The older man mouthed each word absently like gentle lyrics against the young woman’s howled strains. Every scream added further certainty to what had to be done—but it wasn’t as simple as being sure.
Percy inspected the room from where he stood, his mind falling easily into the exhausted mechanics he hadn’t used in years. His eyes went to the floor, which was caked with dust and mud, then to the walls, which were wallpapered with oily condensation, and finally to the tarnished implement with which Eric was inscribing his words over and over. This would not be acceptable, he thought. Then he laughed at the unacceptableness of it all. Without real mirth, the laugh sounded like a short, sharp bark, and it caused the younger man to recoil as much as Anna’s screams did.
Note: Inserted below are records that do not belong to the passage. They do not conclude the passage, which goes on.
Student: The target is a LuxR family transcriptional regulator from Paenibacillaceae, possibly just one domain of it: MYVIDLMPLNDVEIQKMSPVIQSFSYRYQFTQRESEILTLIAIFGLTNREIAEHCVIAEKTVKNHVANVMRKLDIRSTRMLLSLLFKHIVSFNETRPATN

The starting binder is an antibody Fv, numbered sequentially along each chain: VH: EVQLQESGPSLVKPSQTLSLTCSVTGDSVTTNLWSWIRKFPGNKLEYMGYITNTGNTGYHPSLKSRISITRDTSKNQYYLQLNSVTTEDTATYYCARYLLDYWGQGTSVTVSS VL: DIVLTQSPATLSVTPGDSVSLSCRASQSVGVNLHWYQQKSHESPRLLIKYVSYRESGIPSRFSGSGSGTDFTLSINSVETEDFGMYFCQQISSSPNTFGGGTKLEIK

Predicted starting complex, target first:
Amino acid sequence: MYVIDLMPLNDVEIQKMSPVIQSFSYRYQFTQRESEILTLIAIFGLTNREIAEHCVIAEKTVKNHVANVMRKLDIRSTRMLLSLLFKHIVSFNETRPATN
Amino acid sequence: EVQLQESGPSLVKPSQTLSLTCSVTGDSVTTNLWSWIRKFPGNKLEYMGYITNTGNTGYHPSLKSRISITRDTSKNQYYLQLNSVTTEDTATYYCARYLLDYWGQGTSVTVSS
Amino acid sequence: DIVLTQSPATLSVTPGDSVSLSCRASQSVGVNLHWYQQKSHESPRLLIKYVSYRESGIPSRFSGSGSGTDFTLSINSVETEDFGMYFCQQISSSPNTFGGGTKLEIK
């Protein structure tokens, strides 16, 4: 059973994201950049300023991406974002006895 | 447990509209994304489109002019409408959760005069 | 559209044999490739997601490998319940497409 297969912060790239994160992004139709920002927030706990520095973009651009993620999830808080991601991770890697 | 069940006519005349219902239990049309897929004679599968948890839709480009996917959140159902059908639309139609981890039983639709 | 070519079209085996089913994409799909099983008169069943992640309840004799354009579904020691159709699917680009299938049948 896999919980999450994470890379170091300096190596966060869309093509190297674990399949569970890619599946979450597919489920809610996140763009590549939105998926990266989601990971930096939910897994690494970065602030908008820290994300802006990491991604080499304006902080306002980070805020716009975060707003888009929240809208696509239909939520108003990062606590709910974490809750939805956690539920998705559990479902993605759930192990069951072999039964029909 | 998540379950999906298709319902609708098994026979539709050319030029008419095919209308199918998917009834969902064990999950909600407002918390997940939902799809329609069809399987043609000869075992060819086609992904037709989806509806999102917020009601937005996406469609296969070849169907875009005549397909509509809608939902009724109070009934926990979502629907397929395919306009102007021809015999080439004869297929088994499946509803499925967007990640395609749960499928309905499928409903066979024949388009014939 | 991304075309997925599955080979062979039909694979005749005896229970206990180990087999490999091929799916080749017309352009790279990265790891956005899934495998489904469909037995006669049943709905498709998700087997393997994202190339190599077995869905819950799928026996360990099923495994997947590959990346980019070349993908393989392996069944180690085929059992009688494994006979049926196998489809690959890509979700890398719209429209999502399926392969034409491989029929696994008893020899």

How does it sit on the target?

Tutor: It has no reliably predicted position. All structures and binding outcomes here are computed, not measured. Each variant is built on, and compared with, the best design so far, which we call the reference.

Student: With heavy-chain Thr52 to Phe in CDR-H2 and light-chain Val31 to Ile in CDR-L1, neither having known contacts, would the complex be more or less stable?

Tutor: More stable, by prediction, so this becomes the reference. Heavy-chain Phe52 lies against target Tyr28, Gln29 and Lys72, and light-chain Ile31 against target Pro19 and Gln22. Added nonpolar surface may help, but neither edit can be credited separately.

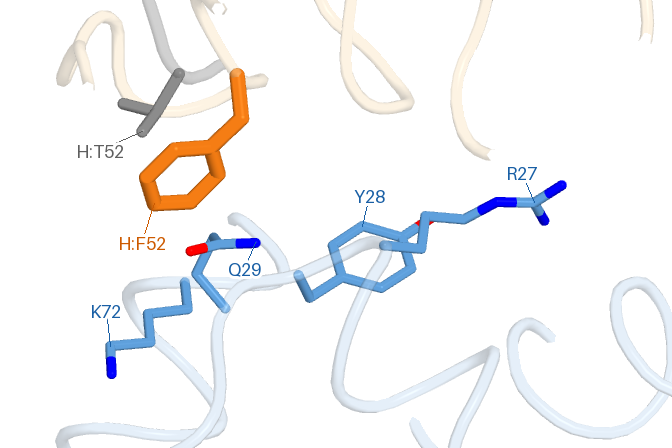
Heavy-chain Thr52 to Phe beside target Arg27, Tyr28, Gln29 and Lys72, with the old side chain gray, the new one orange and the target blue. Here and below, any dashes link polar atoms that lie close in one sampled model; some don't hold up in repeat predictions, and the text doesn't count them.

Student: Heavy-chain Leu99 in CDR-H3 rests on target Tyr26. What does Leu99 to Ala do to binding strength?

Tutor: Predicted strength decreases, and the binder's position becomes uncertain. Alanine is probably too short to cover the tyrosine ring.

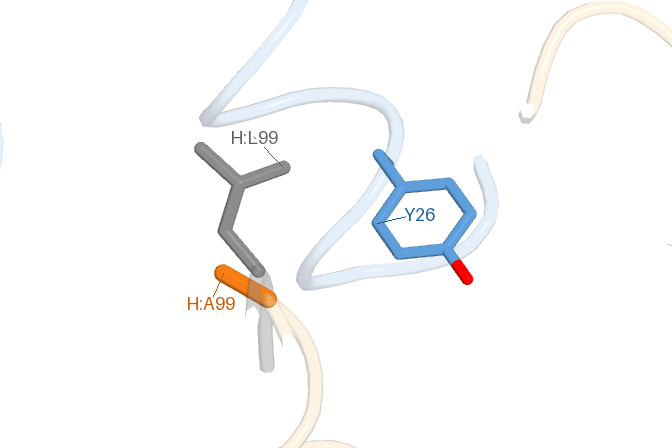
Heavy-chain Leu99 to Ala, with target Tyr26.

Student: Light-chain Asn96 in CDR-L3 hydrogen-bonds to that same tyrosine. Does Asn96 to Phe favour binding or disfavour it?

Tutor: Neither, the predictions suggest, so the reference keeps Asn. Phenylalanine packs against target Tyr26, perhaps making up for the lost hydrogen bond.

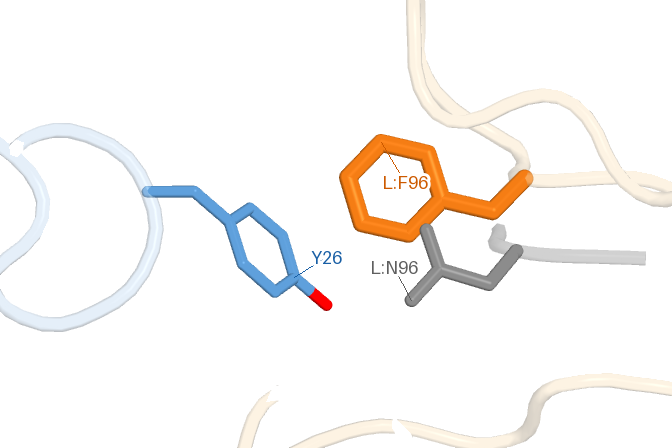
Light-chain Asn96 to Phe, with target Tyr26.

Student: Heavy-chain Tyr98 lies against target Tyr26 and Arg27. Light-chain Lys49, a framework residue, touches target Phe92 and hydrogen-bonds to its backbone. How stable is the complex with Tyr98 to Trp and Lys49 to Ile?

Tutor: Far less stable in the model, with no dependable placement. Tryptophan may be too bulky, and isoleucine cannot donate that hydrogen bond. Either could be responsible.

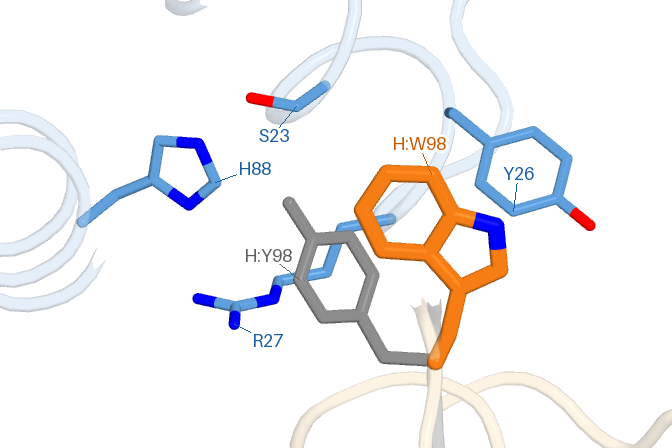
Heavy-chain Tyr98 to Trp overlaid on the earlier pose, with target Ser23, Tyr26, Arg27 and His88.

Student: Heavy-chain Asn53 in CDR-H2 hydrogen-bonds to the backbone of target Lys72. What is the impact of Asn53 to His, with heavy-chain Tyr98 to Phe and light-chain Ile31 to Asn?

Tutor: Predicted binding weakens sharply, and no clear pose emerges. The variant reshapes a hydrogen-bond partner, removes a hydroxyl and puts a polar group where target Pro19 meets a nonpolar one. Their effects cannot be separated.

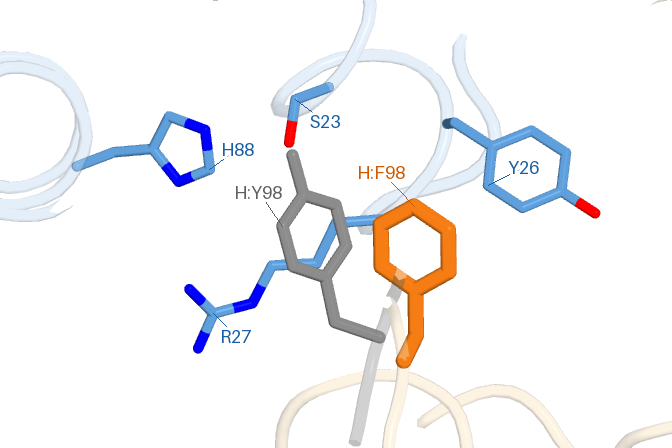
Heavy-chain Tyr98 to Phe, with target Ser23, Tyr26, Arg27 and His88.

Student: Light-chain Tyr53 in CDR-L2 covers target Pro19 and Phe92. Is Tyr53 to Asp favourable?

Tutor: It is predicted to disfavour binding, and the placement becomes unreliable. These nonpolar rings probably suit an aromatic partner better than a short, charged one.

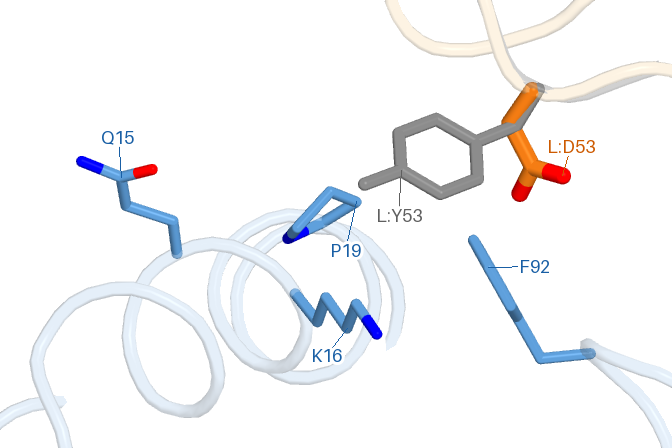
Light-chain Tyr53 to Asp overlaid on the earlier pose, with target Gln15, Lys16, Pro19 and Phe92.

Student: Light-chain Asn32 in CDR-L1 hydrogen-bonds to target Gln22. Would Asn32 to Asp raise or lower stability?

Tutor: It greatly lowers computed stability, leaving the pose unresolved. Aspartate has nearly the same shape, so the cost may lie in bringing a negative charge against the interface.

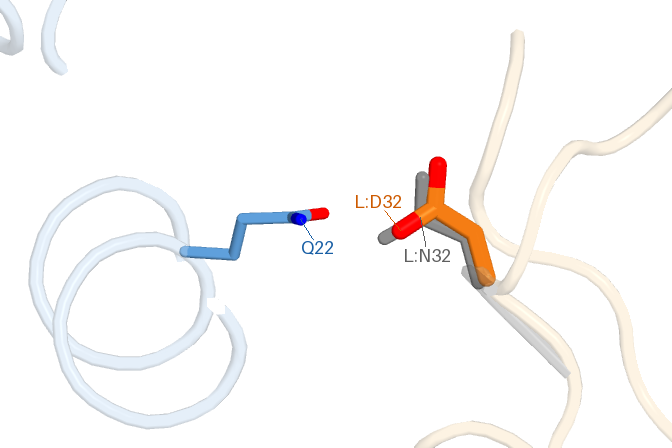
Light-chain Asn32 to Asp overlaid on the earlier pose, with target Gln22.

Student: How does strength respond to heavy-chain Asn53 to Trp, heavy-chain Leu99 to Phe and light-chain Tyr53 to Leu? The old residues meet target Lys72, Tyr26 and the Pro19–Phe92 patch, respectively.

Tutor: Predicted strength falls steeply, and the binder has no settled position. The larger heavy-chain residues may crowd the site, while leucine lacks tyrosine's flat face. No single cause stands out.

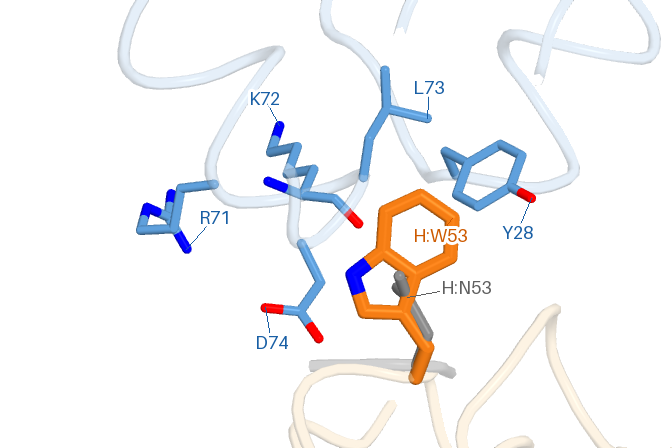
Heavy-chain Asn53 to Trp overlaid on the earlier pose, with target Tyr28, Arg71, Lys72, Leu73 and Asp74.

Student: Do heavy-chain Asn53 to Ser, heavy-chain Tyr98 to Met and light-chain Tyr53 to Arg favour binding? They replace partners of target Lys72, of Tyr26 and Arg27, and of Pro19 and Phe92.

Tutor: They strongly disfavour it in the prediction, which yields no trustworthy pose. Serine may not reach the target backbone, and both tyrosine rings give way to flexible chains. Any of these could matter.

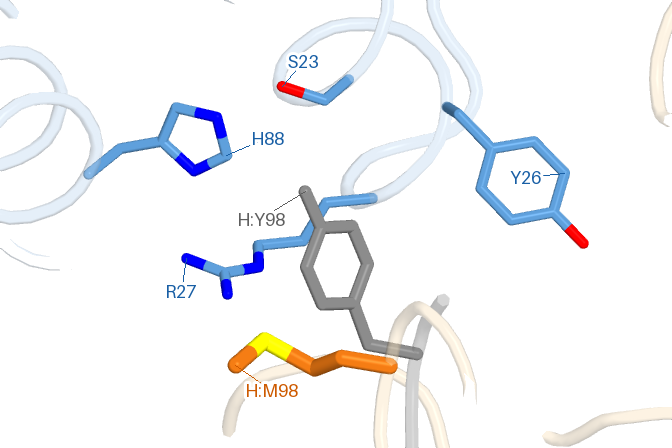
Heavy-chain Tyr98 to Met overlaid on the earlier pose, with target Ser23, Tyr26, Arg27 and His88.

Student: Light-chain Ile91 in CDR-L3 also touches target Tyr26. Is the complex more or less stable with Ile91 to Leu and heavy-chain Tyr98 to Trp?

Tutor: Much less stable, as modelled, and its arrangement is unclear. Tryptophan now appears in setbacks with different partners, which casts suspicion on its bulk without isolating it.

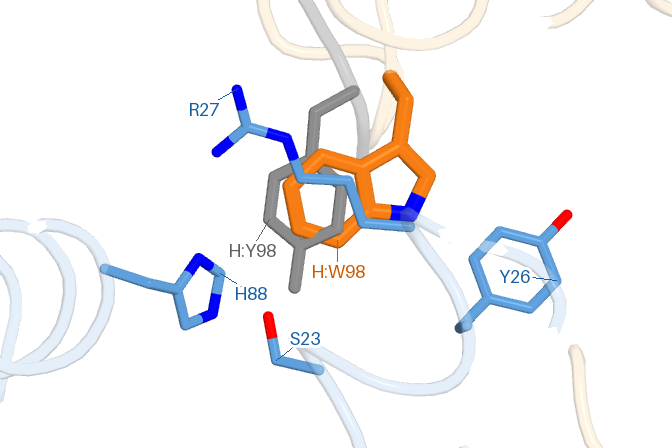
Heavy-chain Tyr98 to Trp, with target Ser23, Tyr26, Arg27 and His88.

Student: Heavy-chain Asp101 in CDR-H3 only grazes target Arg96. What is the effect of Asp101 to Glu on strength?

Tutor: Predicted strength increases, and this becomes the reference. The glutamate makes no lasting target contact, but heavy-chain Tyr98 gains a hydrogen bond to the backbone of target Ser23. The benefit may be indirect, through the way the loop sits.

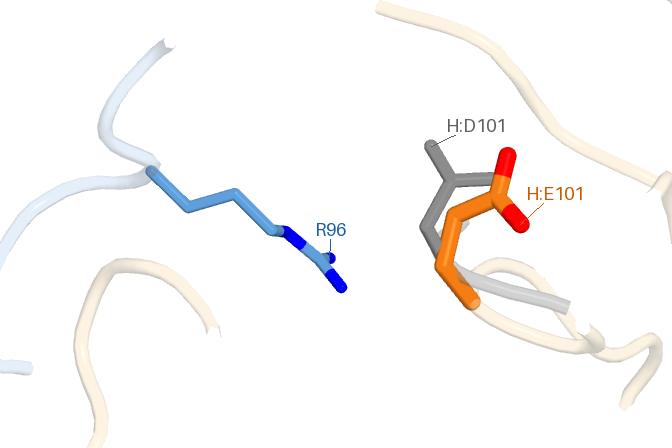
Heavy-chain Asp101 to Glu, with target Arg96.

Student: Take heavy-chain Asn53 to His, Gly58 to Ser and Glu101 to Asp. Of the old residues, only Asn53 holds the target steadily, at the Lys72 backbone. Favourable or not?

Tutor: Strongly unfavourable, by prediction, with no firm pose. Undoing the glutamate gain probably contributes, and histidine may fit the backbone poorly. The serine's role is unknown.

All of the tools Percy once trusted were long gone, including the steadiness of his hands. He knew there were two options: the young man’s blade, or indifference. The two men could leave and strike out on their own again. God knew they owed nothing, needed nothing, except each other—so why stay? Would it really be different this time?
The decision was made. Percy limped over to the woman, seizing the knife from Eric’s grip as he passed. The young man’s hands froze for a moment where they’d hovered on the wall, and then he pressed them against his ears. The older man dropped to his knees in front of Anna. When he knelt, he started by holding her shoulders, trying to calm her, but she only panicked at his touch. Long gone, also, was his patience. He tried pulling her hands away from her abdomen.
“Move them.” His firm voice turned violent. “Move. Them!”
A whirlpool of crows. Justifies our murderousness.